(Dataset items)
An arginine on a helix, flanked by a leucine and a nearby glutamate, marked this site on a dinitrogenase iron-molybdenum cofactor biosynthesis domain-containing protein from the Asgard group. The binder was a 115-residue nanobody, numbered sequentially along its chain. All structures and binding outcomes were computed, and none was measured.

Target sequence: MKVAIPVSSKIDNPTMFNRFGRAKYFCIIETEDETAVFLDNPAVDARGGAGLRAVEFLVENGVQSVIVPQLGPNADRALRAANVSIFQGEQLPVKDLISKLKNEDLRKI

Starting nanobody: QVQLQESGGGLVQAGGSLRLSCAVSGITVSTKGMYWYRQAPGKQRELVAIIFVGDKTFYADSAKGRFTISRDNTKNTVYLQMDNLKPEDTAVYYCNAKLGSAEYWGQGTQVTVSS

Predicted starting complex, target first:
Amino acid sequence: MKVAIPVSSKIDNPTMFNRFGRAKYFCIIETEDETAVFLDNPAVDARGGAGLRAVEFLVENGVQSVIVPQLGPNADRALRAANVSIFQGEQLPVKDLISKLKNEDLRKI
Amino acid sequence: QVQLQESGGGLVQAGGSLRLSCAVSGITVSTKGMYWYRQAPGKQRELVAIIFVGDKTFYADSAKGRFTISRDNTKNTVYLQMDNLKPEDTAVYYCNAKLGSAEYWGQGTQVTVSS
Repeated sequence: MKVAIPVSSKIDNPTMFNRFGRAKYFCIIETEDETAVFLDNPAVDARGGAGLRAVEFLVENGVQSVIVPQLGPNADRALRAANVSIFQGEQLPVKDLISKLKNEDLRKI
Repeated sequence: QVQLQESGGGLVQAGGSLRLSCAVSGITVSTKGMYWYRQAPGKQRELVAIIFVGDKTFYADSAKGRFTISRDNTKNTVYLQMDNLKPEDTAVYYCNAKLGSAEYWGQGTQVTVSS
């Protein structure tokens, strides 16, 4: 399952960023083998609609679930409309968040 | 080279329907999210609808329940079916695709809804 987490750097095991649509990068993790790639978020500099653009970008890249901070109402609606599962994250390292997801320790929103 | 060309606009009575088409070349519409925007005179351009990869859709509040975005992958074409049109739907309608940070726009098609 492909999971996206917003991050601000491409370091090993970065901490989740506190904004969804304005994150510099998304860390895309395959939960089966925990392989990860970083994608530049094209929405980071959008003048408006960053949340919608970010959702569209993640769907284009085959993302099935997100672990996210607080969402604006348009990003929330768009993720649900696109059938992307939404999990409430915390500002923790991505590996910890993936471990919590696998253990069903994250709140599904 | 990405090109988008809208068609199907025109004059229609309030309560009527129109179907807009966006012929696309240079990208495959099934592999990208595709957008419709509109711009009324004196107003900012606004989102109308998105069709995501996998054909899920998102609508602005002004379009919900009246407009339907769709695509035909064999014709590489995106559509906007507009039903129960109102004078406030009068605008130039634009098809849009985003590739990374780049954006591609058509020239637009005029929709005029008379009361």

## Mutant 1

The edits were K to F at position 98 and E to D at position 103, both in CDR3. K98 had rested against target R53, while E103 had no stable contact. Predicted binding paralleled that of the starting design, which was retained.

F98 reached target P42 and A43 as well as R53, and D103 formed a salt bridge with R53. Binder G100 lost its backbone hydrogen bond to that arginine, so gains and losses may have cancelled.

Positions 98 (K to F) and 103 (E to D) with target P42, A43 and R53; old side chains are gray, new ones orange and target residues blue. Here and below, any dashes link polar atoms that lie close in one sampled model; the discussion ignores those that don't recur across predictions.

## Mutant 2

...

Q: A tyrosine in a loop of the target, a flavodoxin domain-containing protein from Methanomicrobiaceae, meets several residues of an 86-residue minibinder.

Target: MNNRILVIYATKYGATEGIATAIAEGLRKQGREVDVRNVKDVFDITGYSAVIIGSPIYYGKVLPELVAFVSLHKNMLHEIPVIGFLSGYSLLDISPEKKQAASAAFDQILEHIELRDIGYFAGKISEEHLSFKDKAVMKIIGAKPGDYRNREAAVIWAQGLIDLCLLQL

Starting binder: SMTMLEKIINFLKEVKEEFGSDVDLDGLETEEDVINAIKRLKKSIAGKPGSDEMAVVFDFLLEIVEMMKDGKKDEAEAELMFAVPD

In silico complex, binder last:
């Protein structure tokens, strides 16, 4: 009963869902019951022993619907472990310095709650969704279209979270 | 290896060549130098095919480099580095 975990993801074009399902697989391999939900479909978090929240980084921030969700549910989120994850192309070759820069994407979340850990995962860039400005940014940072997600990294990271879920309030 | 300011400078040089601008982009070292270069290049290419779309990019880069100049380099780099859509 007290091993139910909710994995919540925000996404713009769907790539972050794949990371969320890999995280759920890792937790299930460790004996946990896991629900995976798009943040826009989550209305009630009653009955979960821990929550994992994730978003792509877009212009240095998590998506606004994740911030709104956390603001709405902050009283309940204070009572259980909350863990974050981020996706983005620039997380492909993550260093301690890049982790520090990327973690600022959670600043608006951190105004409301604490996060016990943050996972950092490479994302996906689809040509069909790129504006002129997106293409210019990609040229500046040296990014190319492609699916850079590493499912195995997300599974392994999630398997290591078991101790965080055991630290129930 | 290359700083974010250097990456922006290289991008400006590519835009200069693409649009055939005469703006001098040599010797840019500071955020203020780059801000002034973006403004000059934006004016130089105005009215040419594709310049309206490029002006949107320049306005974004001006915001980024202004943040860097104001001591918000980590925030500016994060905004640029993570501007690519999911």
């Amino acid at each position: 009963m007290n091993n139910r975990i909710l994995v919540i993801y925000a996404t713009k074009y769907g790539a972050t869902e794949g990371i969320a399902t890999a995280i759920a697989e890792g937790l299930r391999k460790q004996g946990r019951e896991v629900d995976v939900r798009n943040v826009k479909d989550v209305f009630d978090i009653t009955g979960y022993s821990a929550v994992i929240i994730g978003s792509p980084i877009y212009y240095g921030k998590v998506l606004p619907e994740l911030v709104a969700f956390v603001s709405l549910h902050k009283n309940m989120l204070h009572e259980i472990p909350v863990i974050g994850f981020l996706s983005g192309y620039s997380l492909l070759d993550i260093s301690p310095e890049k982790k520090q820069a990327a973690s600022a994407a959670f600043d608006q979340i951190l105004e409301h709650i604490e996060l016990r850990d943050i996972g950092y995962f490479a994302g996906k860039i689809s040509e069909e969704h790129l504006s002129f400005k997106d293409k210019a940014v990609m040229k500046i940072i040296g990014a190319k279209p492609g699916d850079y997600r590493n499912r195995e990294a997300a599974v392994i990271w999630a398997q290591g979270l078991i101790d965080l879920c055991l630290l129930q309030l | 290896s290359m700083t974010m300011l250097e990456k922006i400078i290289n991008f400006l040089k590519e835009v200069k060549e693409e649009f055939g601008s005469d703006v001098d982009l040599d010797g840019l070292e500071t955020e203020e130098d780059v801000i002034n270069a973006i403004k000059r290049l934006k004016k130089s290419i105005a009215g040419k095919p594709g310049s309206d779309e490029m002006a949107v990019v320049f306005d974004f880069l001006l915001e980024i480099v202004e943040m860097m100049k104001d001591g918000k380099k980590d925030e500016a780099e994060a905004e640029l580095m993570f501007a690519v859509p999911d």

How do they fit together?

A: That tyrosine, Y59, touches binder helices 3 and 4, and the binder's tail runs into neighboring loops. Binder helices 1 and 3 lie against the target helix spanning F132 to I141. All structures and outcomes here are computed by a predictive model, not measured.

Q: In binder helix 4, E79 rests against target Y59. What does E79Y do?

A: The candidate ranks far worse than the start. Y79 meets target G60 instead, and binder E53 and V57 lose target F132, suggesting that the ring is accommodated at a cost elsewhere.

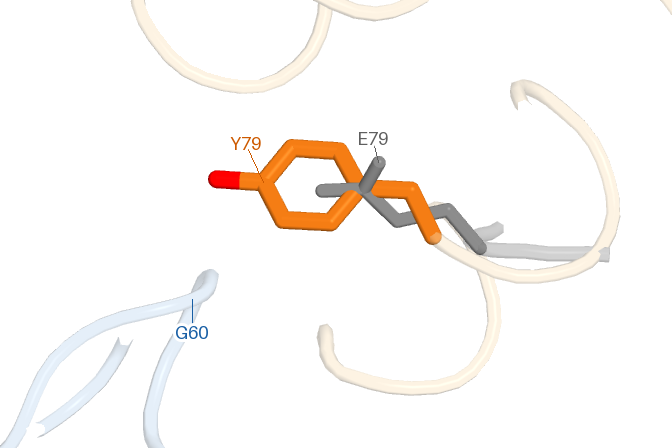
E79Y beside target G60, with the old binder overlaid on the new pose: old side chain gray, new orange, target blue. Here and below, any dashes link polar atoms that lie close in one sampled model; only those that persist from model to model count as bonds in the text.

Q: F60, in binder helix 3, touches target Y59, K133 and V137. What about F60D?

(THE PROBLEM):
Of the records above, copy each line that includes "arginine".

(RESULT):
An arginine on a helix, flanked by a leucine and a nearby glutamate, marked this site on a dinitrogenase iron-molybdenum cofactor biosynthesis domain-containing protein from the Asgard group. The binder was a 115-residue nanobody, numbered sequentially along its chain. All structures and binding outcomes were computed, and none was measured.
F98 reached target P42 and A43 as well as R53, and D103 formed a salt bridge with R53. Binder G100 lost its backbone hydrogen bond to that arginine, so gains and losses may have cancelled.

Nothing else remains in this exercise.